Remember the exam-taking advice telling you to go with your first impression if no other answer seems to fit? Fast-forward to your clinical practice today and that advice may still apply: At the least, be sure to follow through on your original suspicions when assessing a patient's complaints. If you don't, you've only helped a plaintiff attorney write his or her trial argument.

A 65-year-old man presented to Dr FM, a family medicine physician, with a 2-week history of abdominal pain, loose stools, and diarrhea. The patient had recently been in Mexico and reported that his abdominal pain began after eating at a stateside seafood restaurant 11 days earlier. According to the patient, he felt the pain after every meal.

Dr FM's physical exam noted the patient's abdomen as soft with diffuse tenderness, no masses, and no rebounding or significant guarding. Dr FM's assessment was "subacute abdominal pain, etiology uncertain" and questioned possible food poisoning. Dr FM ordered an abdominal ultrasound and lab work. The patient was advised to call if the pain worsened or if he was unable to hold down food or liquids.

The patient had his ultrasound and lab work performed the next day. The ultrasound report noted "mild hepatomegaly," but also concluded with a finding of "minimal free fluid in the right lower quadrant with possible thickened bowel in this area.
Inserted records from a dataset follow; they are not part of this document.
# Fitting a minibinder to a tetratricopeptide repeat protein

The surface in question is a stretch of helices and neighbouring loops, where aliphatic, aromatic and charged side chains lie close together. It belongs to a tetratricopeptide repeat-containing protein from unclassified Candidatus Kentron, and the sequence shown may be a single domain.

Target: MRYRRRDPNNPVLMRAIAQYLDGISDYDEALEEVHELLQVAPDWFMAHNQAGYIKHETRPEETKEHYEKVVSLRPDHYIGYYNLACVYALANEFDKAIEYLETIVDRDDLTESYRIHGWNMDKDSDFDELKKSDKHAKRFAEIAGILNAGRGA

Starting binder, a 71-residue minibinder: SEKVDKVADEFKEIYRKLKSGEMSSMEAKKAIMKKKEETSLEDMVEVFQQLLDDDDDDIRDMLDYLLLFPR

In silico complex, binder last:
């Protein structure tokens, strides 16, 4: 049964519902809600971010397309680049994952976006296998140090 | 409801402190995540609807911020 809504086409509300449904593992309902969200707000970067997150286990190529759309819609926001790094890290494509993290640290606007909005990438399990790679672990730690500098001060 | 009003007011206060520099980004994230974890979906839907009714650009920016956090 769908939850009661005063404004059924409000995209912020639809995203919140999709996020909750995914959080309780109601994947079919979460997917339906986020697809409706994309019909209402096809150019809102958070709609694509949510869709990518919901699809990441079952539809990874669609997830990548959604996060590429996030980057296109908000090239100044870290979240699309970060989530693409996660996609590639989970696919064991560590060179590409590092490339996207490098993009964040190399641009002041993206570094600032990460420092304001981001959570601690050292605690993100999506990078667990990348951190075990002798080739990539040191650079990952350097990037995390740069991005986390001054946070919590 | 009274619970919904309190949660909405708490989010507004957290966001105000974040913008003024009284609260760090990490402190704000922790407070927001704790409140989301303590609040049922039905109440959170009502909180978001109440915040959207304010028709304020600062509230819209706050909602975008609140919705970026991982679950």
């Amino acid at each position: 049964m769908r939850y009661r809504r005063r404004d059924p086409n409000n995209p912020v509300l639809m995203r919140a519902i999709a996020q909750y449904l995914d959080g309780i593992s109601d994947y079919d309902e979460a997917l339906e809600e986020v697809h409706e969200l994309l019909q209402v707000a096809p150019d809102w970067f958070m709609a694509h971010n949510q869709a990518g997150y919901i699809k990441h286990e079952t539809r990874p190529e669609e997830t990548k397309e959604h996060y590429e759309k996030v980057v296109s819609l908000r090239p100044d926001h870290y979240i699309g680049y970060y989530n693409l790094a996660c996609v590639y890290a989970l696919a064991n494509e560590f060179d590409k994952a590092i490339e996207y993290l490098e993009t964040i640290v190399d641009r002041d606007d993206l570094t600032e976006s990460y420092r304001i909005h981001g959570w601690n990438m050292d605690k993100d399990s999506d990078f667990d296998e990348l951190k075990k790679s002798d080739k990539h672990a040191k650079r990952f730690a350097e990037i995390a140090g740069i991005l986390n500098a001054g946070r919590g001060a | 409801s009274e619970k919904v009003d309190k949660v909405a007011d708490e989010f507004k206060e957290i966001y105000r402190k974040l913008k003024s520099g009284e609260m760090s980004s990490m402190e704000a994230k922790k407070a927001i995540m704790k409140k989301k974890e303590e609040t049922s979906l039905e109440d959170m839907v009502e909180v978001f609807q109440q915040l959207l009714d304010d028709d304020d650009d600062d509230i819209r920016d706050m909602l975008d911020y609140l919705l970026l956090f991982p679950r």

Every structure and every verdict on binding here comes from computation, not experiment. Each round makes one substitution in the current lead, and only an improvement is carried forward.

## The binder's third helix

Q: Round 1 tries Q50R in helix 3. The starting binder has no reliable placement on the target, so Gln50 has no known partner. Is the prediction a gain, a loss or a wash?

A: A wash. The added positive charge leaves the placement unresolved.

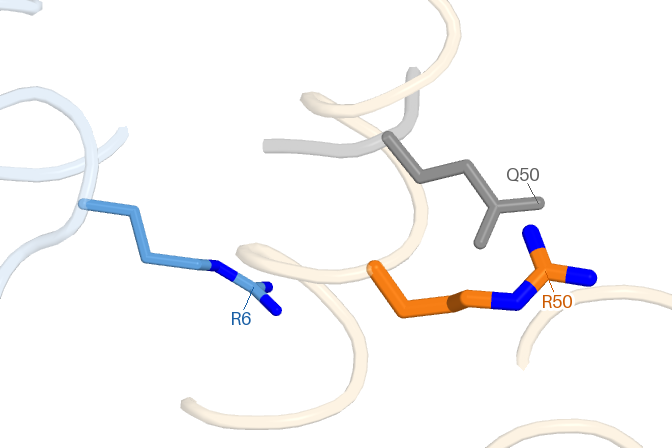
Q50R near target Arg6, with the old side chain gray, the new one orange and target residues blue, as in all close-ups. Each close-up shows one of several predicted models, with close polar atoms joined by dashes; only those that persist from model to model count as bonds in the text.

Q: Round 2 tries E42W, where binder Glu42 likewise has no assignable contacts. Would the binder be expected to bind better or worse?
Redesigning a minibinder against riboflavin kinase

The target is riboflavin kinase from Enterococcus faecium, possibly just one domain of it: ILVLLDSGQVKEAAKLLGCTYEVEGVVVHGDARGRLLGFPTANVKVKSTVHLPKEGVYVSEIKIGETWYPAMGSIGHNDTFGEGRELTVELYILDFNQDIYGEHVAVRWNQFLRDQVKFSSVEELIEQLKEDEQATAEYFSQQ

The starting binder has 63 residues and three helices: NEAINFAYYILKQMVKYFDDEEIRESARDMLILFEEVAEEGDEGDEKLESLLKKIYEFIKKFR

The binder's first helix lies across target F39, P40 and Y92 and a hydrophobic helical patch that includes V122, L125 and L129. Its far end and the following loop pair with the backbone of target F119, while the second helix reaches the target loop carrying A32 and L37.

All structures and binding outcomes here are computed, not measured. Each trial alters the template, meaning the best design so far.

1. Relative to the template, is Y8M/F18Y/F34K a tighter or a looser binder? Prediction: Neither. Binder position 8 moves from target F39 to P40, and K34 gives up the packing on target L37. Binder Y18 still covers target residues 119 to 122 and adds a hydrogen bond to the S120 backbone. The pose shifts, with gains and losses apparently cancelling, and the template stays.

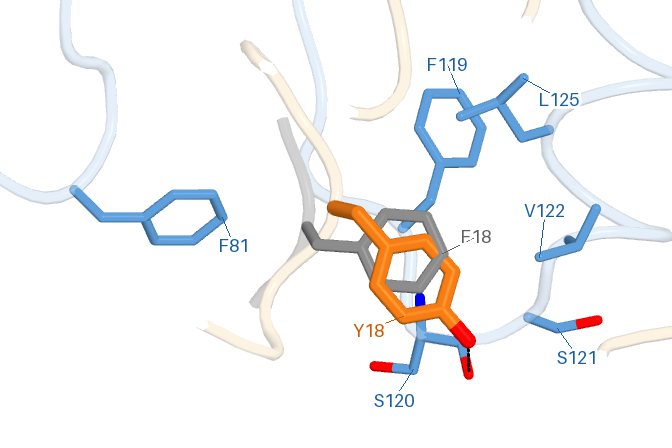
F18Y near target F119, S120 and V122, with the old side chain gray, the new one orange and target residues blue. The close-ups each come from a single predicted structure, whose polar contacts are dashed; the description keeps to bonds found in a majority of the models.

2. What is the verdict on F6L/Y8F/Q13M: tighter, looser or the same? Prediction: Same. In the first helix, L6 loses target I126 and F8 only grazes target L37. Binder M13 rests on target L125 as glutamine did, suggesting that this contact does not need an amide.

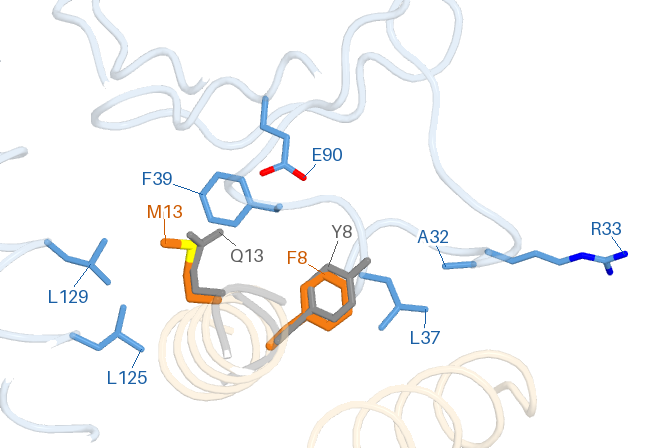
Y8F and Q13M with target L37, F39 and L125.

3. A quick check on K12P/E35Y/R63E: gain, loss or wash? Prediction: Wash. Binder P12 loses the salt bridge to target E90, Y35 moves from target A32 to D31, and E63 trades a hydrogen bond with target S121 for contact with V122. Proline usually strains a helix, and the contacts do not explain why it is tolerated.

CT correlation could be helpful." The interpreting physician signed and released the report on the day of the procedure at 5:43 PM.

Medscape Editor's Key Notes:

• Make an effort to contact patients after their initial visit to check the status of their condition.

• Require staff to check in with patients who miss follow-up appointments and attempt to reschedule them.

• Diligently pursue each part of a patient's care plan to confirm an earlier impression or to defend a change in the treatment course.

The report on the lab samples collected that same day showed an elevated white blood cell (WBC) count of 16.9 and an elevated glucose value of 260. There was some evidence, however, that Dr FM did not receive those results until they were sent to him by fax more than a week after the patient's visit.